[Data items]
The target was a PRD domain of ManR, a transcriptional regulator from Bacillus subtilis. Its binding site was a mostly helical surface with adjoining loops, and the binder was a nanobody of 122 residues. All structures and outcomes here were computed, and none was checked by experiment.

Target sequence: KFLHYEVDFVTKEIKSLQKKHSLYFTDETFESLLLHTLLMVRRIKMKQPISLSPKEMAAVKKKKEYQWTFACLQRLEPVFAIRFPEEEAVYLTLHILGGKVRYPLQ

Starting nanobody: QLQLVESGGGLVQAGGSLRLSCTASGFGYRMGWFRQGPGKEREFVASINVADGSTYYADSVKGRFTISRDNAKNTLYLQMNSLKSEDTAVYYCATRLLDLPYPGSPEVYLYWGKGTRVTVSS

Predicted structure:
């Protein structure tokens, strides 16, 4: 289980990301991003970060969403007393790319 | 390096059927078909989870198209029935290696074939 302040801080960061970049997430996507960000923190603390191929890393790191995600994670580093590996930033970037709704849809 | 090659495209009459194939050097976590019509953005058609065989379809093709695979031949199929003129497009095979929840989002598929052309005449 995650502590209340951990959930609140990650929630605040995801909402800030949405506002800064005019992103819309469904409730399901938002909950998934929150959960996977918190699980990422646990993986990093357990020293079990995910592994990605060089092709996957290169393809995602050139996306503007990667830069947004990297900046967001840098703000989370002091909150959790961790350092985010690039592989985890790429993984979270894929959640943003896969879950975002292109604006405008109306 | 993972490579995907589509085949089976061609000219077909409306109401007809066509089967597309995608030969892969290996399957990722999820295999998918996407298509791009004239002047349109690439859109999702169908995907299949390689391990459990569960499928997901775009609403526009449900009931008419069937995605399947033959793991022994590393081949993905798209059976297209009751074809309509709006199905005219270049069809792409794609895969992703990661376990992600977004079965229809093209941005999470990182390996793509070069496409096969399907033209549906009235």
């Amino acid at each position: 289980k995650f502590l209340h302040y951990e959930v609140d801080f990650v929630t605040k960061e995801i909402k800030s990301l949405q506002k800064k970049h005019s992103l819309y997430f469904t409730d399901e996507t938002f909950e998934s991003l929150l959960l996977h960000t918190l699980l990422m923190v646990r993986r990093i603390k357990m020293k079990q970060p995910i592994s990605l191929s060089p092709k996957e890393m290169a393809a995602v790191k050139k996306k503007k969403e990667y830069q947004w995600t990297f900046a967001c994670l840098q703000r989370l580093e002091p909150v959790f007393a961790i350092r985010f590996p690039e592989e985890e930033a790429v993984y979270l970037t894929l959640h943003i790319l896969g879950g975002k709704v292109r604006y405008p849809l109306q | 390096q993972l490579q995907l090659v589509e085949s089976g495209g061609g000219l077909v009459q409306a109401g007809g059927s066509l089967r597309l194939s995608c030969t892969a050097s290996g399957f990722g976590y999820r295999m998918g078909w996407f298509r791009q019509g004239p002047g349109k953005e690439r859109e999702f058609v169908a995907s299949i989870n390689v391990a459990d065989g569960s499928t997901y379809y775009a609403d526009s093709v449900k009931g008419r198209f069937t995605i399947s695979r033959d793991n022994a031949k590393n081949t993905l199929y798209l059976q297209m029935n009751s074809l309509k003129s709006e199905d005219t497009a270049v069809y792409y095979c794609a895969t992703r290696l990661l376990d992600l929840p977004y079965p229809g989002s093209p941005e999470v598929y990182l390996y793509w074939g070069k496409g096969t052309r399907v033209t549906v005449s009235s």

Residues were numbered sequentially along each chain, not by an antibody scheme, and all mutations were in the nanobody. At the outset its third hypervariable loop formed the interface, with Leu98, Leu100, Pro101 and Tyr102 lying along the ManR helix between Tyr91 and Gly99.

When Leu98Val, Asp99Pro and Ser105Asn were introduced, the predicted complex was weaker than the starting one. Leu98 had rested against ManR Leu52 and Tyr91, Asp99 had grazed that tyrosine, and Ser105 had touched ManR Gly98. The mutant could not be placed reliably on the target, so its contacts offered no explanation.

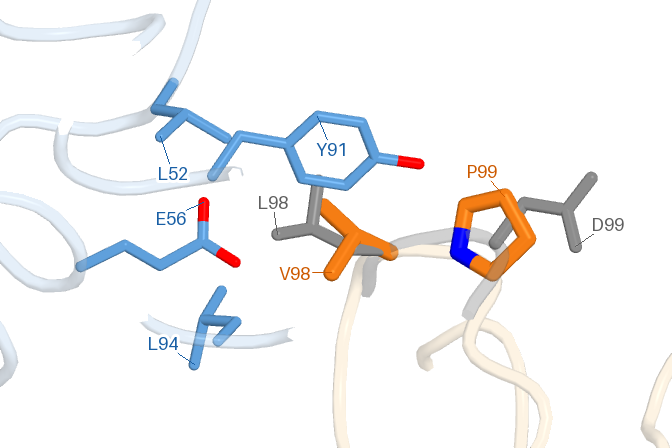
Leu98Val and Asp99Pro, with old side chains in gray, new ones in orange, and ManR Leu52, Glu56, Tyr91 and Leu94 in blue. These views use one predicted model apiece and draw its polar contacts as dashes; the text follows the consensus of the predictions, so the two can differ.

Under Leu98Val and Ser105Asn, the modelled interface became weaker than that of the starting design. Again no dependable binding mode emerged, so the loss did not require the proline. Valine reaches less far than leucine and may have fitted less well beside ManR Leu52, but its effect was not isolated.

Activity>
Set down all entries above again, exactly, without images.

Result>
The target was a PRD domain of ManR, a transcriptional regulator from Bacillus subtilis. Its binding site was a mostly helical surface with adjoining loops, and the binder was a nanobody of 122 residues. All structures and outcomes here were computed, and none was checked by experiment.

Target sequence: KFLHYEVDFVTKEIKSLQKKHSLYFTDETFESLLLHTLLMVRRIKMKQPISLSPKEMAAVKKKKEYQWTFACLQRLEPVFAIRFPEEEAVYLTLHILGGKVRYPLQ

Starting nanobody: QLQLVESGGGLVQAGGSLRLSCTASGFGYRMGWFRQGPGKEREFVASINVADGSTYYADSVKGRFTISRDNAKNTLYLQMNSLKSEDTAVYYCATRLLDLPYPGSPEVYLYWGKGTRVTVSS

Predicted structure:
């Protein structure tokens, strides 16, 4: 289980990301991003970060969403007393790319 | 390096059927078909989870198209029935290696074939 302040801080960061970049997430996507960000923190603390191929890393790191995600994670580093590996930033970037709704849809 | 090659495209009459194939050097976590019509953005058609065989379809093709695979031949199929003129497009095979929840989002598929052309005449 995650502590209340951990959930609140990650929630605040995801909402800030949405506002800064005019992103819309469904409730399901938002909950998934929150959960996977918190699980990422646990993986990093357990020293079990995910592994990605060089092709996957290169393809995602050139996306503007990667830069947004990297900046967001840098703000989370002091909150959790961790350092985010690039592989985890790429993984979270894929959640943003896969879950975002292109604006405008109306 | 993972490579995907589509085949089976061609000219077909409306109401007809066509089967597309995608030969892969290996399957990722999820295999998918996407298509791009004239002047349109690439859109999702169908995907299949390689391990459990569960499928997901775009609403526009449900009931008419069937995605399947033959793991022994590393081949993905798209059976297209009751074809309509709006199905005219270049069809792409794609895969992703990661376990992600977004079965229809093209941005999470990182390996793509070069496409096969399907033209549906009235």
């Amino acid at each position: 289980k995650f502590l209340h302040y951990e959930v609140d801080f990650v929630t605040k960061e995801i909402k800030s990301l949405q506002k800064k970049h005019s992103l819309y997430f469904t409730d399901e996507t938002f909950e998934s991003l929150l959960l996977h960000t918190l699980l990422m923190v646990r993986r990093i603390k357990m020293k079990q970060p995910i592994s990605l191929s060089p092709k996957e890393m290169a393809a995602v790191k050139k996306k503007k969403e990667y830069q947004w995600t990297f900046a967001c994670l840098q703000r989370l580093e002091p909150v959790f007393a961790i350092r985010f590996p690039e592989e985890e930033a790429v993984y979270l970037t894929l959640h943003i790319l896969g879950g975002k709704v292109r604006y405008p849809l109306q | 390096q993972l490579q995907l090659v589509e085949s089976g495209g061609g000219l077909v009459q409306a109401g007809g059927s066509l089967r597309l194939s995608c030969t892969a050097s290996g399957f990722g976590y999820r295999m998918g078909w996407f298509r791009q019509g004239p002047g349109k953005e690439r859109e999702f058609v169908a995907s299949i989870n390689v391990a459990d065989g569960s499928t997901y379809y775009a609403d526009s093709v449900k009931g008419r198209f069937t995605i399947s695979r033959d793991n022994a031949k590393n081949t993905l199929y798209l059976q297209m029935n009751s074809l309509k003129s709006e199905d005219t497009a270049v069809y792409y095979c794609a895969t992703r290696l990661l376990d992600l929840p977004y079965p229809g989002s093209p941005e999470v598929y990182l390996y793509w074939g070069k496409g096969t052309r399907v033209t549906v005449s009235s």

Residues were numbered sequentially along each chain, not by an antibody scheme, and all mutations were in the nanobody. At the outset its third hypervariable loop formed the interface, with Leu98, Leu100, Pro101 and Tyr102 lying along the ManR helix between Tyr91 and Gly99.

When Leu98Val, Asp99Pro and Ser105Asn were introduced, the predicted complex was weaker than the starting one. Leu98 had rested against ManR Leu52 and Tyr91, Asp99 had grazed that tyrosine, and Ser105 had touched ManR Gly98. The mutant could not be placed reliably on the target, so its contacts offered no explanation.

Leu98Val and Asp99Pro, with old side chains in gray, new ones in orange, and ManR Leu52, Glu56, Tyr91 and Leu94 in blue. These views use one predicted model apiece and draw its polar contacts as dashes; the text follows the consensus of the predictions, so the two can differ.

Under Leu98Val and Ser105Asn, the modelled interface became weaker than that of the starting design. Again no dependable binding mode emerged, so the loss did not require the proline. Valine reaches less far than leucine and may have fitted less well beside ManR Leu52, but its effect was not isolated.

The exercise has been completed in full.